It says I made a major typo in my first message to John, so as my punishment I made a second donation with the correction. It's okay brother. Spencer Pollack in Collinsville, Oklahoma. Peter Barthel, Bellingham, Montana. Mary... Minnesota. Minnesota, I'm sorry, thank you. Mary Broun in McKinleyville, California. George Haid in Trumansburg, New York. John Foner in Pleasant Pleasant Shade, Tennessee. Max Turnquist, Sharon, Massachusetts. Eric Allen, Woodland Hills. Rebecca Hall in Cerveteri. That's in Italy. Cerveteri in Roma in Italy. Wes Stewart, Mesa, Arizona. Inger Moe, Lafayette, Colorado. Brian Tucker, Waterloo, Ontario, Canada.
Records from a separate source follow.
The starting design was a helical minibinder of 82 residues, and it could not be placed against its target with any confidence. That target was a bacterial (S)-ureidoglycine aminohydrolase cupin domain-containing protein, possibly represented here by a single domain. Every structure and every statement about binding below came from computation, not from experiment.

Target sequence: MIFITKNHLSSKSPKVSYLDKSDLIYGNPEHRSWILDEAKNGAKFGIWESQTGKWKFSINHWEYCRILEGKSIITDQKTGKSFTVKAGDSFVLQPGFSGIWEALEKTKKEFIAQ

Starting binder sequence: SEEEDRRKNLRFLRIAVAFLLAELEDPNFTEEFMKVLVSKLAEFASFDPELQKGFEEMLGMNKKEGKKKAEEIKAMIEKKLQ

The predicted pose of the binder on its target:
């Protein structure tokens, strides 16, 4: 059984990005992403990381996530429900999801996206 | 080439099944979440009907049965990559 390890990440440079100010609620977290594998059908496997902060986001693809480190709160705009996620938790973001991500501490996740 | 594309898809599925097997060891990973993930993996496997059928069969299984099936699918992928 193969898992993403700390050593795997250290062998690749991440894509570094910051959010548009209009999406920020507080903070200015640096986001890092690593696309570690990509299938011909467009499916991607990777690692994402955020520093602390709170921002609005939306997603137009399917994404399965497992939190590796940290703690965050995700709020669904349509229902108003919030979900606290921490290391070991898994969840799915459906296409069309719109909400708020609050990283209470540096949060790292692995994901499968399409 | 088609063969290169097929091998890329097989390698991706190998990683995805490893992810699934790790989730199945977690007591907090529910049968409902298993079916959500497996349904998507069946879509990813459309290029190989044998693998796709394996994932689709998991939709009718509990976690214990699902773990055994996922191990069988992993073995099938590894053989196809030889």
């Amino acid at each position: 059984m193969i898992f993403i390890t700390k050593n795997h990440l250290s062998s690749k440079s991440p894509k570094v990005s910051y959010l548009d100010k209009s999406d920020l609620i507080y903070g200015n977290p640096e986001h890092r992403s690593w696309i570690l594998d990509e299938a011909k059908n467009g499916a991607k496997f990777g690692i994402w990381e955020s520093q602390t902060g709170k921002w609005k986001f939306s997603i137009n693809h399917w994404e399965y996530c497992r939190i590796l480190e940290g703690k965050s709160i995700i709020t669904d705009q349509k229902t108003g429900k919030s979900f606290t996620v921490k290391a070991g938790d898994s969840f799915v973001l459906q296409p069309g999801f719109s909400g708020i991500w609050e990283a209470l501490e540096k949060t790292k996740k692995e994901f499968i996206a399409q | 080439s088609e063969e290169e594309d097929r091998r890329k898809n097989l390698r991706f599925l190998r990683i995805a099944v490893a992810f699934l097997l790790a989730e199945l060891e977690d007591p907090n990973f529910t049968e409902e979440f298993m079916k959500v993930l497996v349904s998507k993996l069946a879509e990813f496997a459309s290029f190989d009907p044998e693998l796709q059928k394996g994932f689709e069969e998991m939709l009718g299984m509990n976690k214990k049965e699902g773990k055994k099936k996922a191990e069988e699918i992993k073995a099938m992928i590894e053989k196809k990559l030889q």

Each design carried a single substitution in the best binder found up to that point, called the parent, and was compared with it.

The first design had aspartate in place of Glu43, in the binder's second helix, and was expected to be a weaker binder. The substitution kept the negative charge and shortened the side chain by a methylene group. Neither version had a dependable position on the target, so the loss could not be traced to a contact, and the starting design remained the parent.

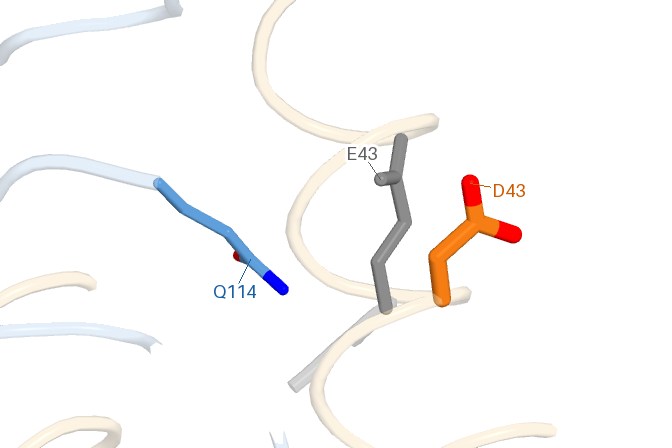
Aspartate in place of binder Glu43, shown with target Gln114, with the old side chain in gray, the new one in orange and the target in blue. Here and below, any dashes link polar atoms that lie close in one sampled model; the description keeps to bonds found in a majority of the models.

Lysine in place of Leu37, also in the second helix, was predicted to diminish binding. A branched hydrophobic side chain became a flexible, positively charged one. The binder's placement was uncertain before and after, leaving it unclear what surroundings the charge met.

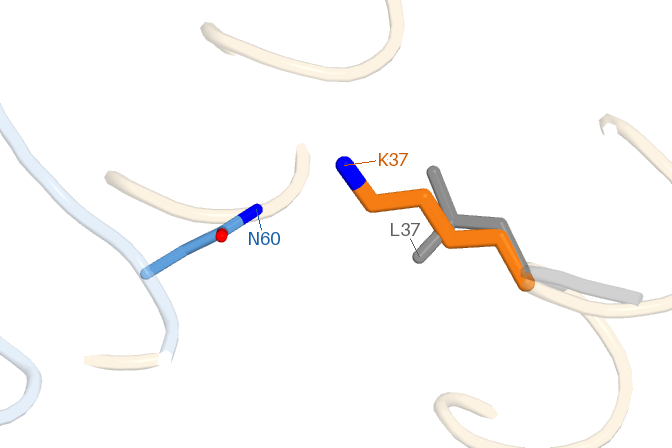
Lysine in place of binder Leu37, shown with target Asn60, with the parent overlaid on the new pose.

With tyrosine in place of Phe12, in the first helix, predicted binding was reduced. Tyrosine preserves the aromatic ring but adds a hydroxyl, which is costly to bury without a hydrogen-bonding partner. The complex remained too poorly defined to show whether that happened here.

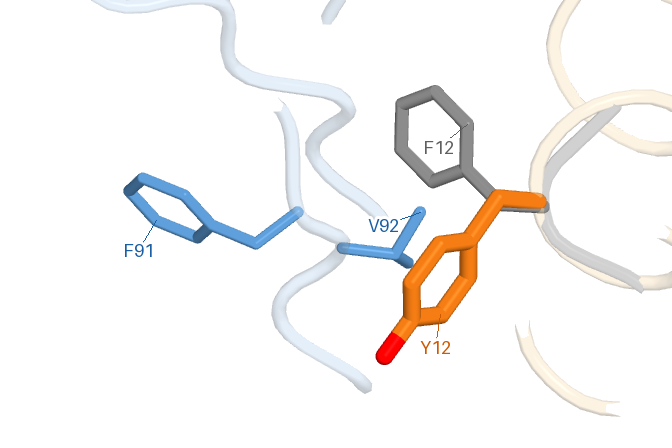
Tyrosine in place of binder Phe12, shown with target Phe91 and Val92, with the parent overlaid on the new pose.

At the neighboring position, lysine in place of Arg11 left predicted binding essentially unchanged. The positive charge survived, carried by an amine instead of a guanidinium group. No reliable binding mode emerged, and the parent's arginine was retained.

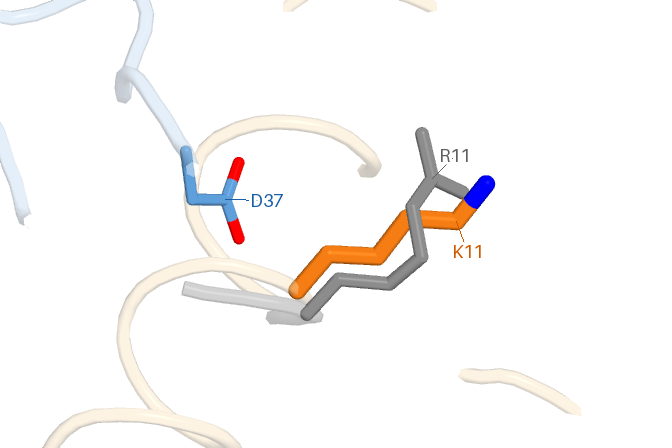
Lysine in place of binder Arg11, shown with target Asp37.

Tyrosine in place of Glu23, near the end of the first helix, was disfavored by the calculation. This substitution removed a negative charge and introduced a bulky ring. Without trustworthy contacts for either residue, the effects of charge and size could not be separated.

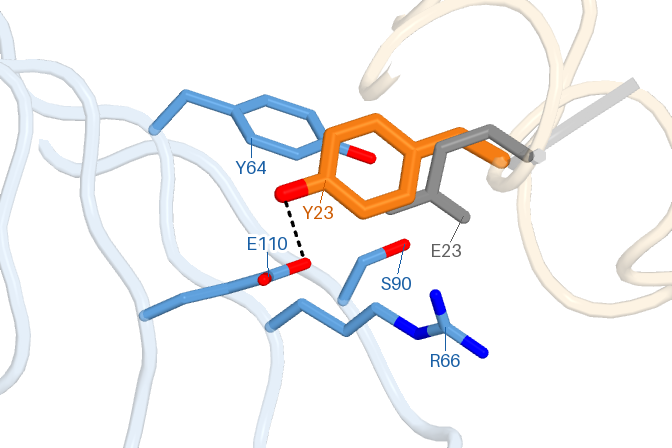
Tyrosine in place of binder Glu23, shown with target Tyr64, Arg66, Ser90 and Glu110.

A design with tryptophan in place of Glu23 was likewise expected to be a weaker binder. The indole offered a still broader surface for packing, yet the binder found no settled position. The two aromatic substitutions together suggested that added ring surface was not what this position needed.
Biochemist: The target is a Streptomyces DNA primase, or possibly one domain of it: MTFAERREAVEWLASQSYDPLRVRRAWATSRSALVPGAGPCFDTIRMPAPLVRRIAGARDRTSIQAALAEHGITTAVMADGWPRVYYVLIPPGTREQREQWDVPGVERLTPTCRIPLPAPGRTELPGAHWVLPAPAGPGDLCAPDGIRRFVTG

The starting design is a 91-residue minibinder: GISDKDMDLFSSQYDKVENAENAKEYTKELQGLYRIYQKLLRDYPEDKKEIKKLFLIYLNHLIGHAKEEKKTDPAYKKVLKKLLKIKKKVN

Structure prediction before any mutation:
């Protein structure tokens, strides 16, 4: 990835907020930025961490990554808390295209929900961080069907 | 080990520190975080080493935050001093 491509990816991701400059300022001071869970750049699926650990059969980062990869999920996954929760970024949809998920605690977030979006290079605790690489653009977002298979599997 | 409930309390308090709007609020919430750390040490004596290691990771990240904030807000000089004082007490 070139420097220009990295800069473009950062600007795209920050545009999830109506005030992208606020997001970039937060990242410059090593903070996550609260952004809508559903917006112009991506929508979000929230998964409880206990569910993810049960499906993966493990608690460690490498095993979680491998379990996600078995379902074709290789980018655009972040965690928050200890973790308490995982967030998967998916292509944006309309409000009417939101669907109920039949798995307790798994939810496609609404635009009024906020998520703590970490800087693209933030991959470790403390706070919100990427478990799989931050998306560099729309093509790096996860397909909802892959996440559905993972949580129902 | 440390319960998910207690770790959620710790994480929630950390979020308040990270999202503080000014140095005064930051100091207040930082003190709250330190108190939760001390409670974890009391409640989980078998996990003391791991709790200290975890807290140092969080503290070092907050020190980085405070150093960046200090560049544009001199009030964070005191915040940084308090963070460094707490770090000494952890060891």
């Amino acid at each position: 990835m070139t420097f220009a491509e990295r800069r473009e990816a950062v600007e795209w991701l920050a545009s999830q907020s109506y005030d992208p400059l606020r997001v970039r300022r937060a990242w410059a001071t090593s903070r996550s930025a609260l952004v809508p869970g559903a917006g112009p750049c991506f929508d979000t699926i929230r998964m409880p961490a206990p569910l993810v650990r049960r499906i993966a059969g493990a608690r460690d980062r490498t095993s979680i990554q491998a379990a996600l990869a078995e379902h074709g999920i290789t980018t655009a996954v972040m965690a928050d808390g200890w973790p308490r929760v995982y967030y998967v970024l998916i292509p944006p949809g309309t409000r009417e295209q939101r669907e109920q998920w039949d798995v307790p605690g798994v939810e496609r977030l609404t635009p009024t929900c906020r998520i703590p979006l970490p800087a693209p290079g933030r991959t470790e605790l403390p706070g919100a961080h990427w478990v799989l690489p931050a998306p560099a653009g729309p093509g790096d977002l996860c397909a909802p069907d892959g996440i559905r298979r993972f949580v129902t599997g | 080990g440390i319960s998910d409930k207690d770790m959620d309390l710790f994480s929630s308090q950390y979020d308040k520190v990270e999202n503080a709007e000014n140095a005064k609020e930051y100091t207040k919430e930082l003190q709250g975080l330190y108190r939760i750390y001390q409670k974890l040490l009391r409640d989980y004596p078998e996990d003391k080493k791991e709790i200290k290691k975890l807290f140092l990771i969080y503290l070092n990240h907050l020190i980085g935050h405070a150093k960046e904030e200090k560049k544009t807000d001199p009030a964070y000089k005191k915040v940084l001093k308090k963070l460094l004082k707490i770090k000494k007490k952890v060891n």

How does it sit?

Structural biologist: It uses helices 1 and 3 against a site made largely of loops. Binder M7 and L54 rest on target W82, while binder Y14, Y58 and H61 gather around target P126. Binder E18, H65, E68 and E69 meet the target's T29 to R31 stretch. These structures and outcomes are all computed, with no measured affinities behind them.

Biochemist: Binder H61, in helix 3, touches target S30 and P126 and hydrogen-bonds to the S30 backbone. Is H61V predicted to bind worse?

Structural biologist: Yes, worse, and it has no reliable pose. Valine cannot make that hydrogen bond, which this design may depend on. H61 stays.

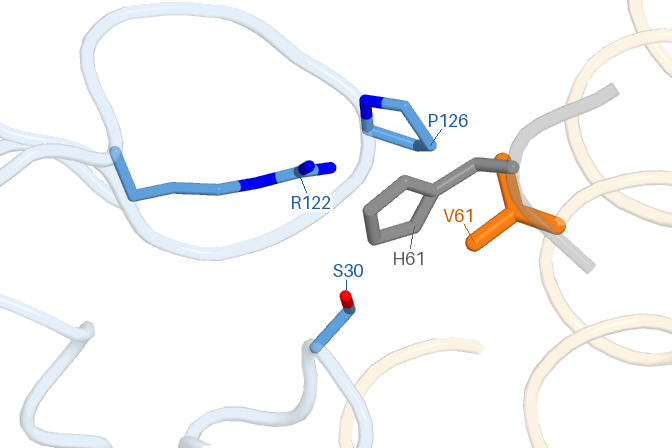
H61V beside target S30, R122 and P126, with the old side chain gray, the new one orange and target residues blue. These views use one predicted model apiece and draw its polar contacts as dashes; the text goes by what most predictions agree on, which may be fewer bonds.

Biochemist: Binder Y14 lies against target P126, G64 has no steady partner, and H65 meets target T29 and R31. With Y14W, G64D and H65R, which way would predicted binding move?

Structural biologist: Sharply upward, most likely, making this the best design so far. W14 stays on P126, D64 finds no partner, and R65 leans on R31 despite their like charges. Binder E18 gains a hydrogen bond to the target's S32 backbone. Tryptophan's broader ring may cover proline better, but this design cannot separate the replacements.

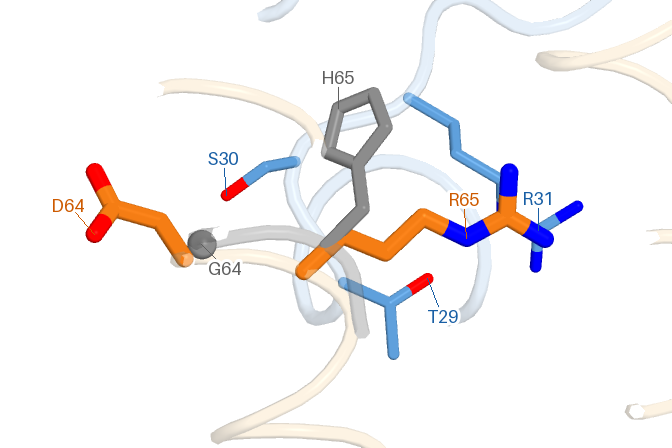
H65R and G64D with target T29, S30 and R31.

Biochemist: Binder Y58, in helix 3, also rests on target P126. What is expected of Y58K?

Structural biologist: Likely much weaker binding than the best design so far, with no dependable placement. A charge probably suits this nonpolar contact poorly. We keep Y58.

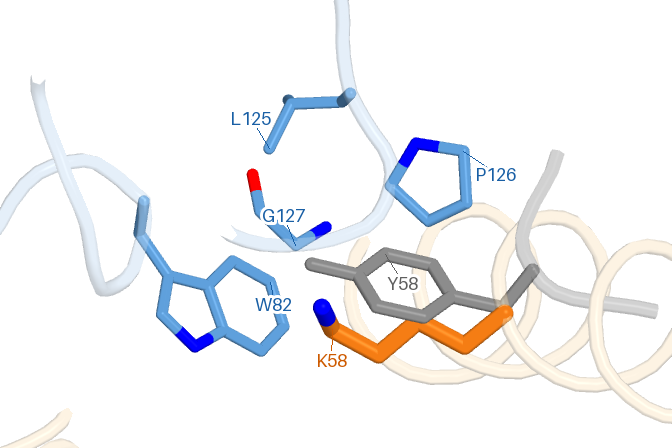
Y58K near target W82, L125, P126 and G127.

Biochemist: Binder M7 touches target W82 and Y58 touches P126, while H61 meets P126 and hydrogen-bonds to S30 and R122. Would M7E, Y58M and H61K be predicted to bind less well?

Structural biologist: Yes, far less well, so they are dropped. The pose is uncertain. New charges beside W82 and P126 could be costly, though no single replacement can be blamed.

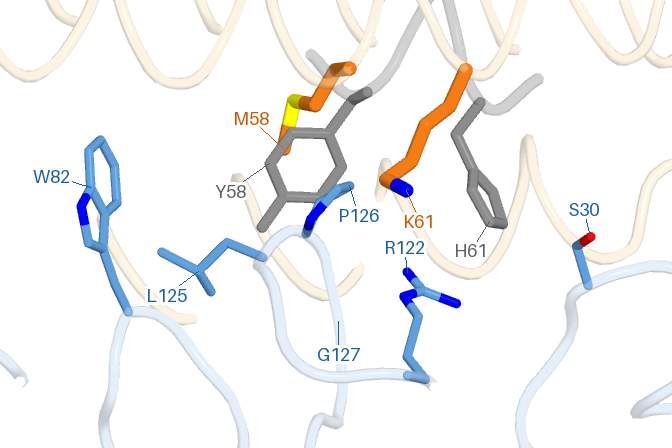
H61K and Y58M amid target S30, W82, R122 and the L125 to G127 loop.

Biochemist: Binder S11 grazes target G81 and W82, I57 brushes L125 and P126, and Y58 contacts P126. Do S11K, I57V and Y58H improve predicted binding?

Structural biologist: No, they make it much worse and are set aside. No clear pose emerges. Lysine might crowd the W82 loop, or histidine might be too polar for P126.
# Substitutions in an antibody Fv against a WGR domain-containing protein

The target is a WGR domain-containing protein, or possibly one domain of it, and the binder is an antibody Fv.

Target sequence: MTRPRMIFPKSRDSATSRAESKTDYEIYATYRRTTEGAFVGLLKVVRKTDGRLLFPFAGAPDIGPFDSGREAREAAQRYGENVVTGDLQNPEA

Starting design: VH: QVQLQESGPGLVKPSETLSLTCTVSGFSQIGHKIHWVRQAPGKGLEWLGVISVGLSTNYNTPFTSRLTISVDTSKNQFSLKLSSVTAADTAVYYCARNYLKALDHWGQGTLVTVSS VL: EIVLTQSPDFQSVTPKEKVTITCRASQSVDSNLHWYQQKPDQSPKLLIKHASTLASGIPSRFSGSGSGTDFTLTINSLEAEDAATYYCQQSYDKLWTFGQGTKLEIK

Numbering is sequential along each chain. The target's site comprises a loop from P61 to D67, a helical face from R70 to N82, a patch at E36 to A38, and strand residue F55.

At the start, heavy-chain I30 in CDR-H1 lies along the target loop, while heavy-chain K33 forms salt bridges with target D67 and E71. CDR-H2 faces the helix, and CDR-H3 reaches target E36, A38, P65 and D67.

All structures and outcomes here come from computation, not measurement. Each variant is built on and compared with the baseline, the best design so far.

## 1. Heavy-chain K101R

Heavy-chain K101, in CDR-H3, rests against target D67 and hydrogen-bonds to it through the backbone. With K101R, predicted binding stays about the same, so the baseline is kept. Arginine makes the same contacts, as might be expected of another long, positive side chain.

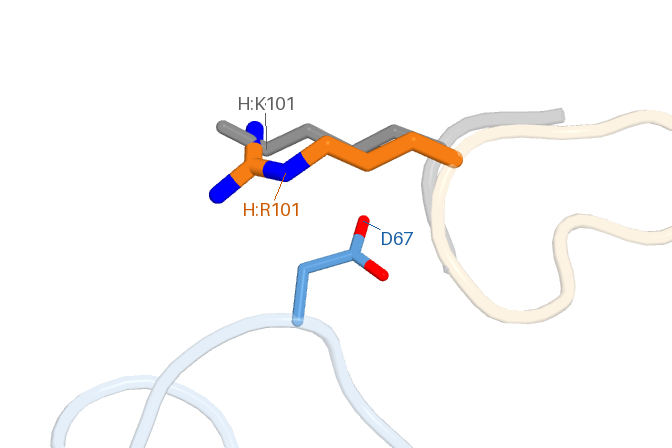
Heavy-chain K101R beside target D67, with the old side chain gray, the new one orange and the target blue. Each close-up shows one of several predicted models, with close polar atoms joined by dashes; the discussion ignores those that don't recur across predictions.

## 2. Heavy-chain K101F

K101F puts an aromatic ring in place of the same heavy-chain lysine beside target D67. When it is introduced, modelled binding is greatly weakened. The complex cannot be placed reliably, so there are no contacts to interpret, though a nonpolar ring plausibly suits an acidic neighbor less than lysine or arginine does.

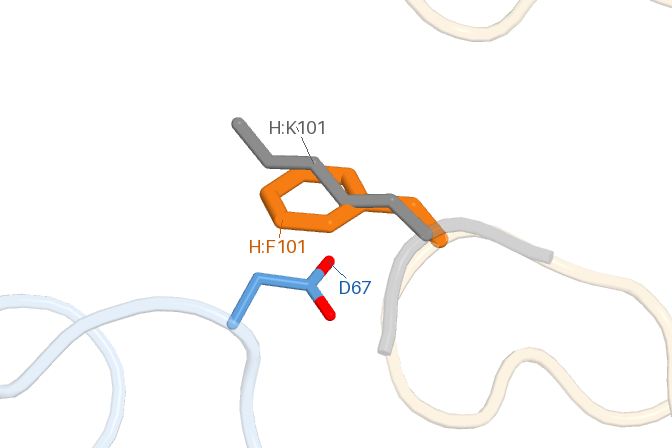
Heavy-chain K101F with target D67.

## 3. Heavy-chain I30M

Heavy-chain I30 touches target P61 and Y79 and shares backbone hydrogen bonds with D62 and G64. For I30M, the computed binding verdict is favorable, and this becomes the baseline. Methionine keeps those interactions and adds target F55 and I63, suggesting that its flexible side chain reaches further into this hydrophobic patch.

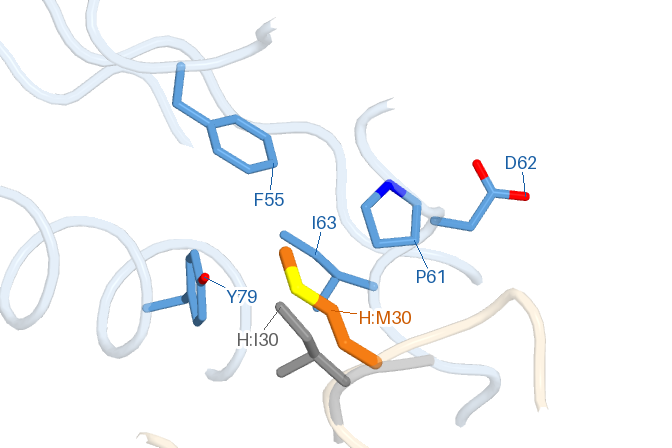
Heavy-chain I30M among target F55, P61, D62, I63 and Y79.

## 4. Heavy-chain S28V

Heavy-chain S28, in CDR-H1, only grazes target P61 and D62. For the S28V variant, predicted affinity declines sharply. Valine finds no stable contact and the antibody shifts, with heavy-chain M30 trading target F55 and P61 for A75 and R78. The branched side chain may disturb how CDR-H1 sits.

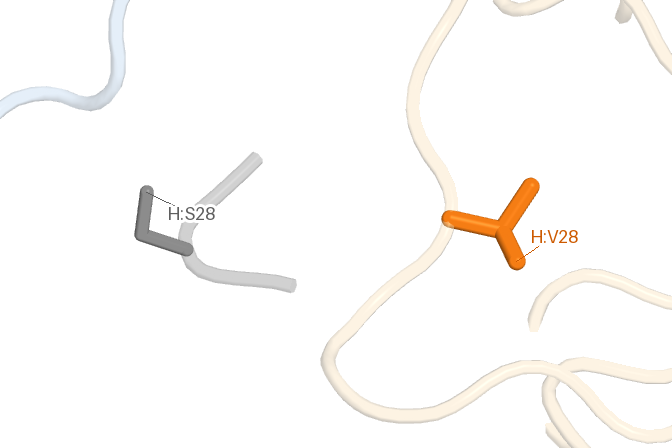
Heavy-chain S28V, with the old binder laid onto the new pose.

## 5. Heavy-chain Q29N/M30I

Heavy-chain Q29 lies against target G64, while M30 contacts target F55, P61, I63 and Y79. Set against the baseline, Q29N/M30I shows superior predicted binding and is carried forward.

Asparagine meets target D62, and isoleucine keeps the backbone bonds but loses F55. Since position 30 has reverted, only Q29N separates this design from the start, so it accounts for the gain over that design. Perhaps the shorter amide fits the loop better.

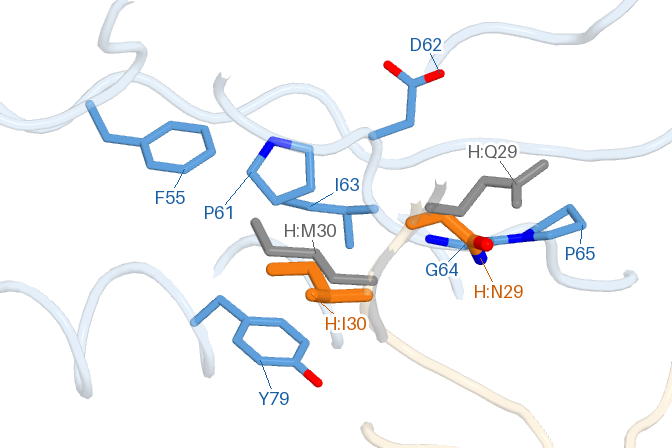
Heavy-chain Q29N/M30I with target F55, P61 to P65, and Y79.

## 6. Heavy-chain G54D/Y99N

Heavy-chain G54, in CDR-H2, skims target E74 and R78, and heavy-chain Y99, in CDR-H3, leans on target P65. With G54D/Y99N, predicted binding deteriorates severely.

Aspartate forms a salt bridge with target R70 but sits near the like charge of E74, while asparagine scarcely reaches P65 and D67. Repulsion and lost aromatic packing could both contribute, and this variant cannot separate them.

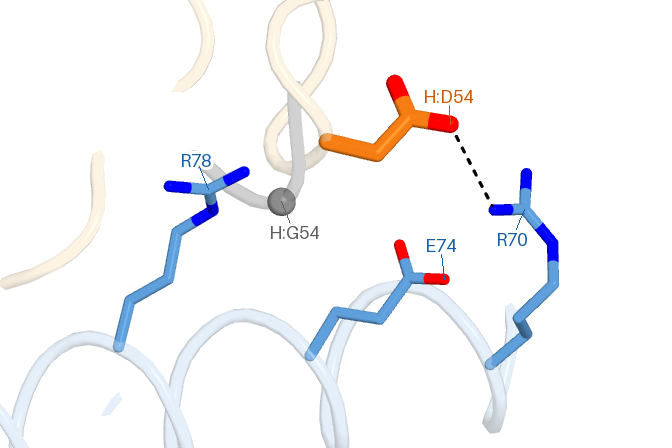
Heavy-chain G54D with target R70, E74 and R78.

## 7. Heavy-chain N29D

Tim Powers, Washington, Oklahoma. John Mahala in Columbia, Pennsylvania. Steven Sill in Duquoin, Illinois. Matthew Lossie in Odessa, Florida. Christopher Pauly, Verona, Wisconsin. Podhouse Studios Dos Palos, California. Ray Aaron in Artesia, New Mexico. Dan Kestersen, Colorado Springs. David Van Der Bront, Internat, in the Netherlands. Daniel Woutour in Toronto, Ontario. Michael Belcher in Yuba City, California. Brian Bollinger in Roseville, California. Rob van Dijk in near Loden, Netherlands. Linda Michelle Ghali in Phoenix, Arizona. Dame Toni Helfs comes in from
Oklahoma City. The show isn't the same without you, John. Your heart attack made me realize just how much I depend on you for my twice weekly dose of sanity and humor. Get well soon. Anonymous from Los Angeles, California. John, you have made a bunch of great content over the years. I've been following since Silicon Spin. Get well, get Get better soon, please don't become too crotchety. Too late, too late. Right. Colin Metzler in Fresno, California. Get well soon, John. I've been listening to Noah Jenner since I was 14. I'm turning 30 this month. You've helped shape my worldview and for that I'm eternally grateful. I pray for John's salvation and that God does not call him home too soon. No, no, no.
Randy O'Rourke, Bradford, Pennsylvania, praying for a quick recovery. SirLatte in Bremerton, Washington, get well soon John from SirLatte of Bremerton. Spencer Nay in Weaverville, North Carolina. Eric W. Carson in Richland, Washington. SirMix with a Bitcoin donation, 8888, get well soon John, stay well. Adam N. Mimi, David Keys, Riverside, and this is 88. Jesse Johnson from Woodbridge, New Jersey, 88 what a time to be deduced you've been D douche sending my get well prayers to JCD during the holy month of Ramadan Liam Rachel Rochelle Kim I think Littleton Colorado
Get Well, a love and prayers for John. Sir Galteran with 8438, get well soon John. Cameron Linga in North Branch, Minnesota, 8194. Then we have the boob donations. Kevin McLaughlin comes in twice. He is the Archduke of Luna, 28008, thank you very much. Dakota Walker, Boise, Idaho, with a boob donation. Juraj Kojak from Prague. I love these international donations. A boob donation. Sir Zuki, 808, Dear John, wishing you a speedy recovery surrounded by busty nurses. My tip of the day is try Dr. McCullough recommended natokinase capsules for your cardiovascular health. Yes.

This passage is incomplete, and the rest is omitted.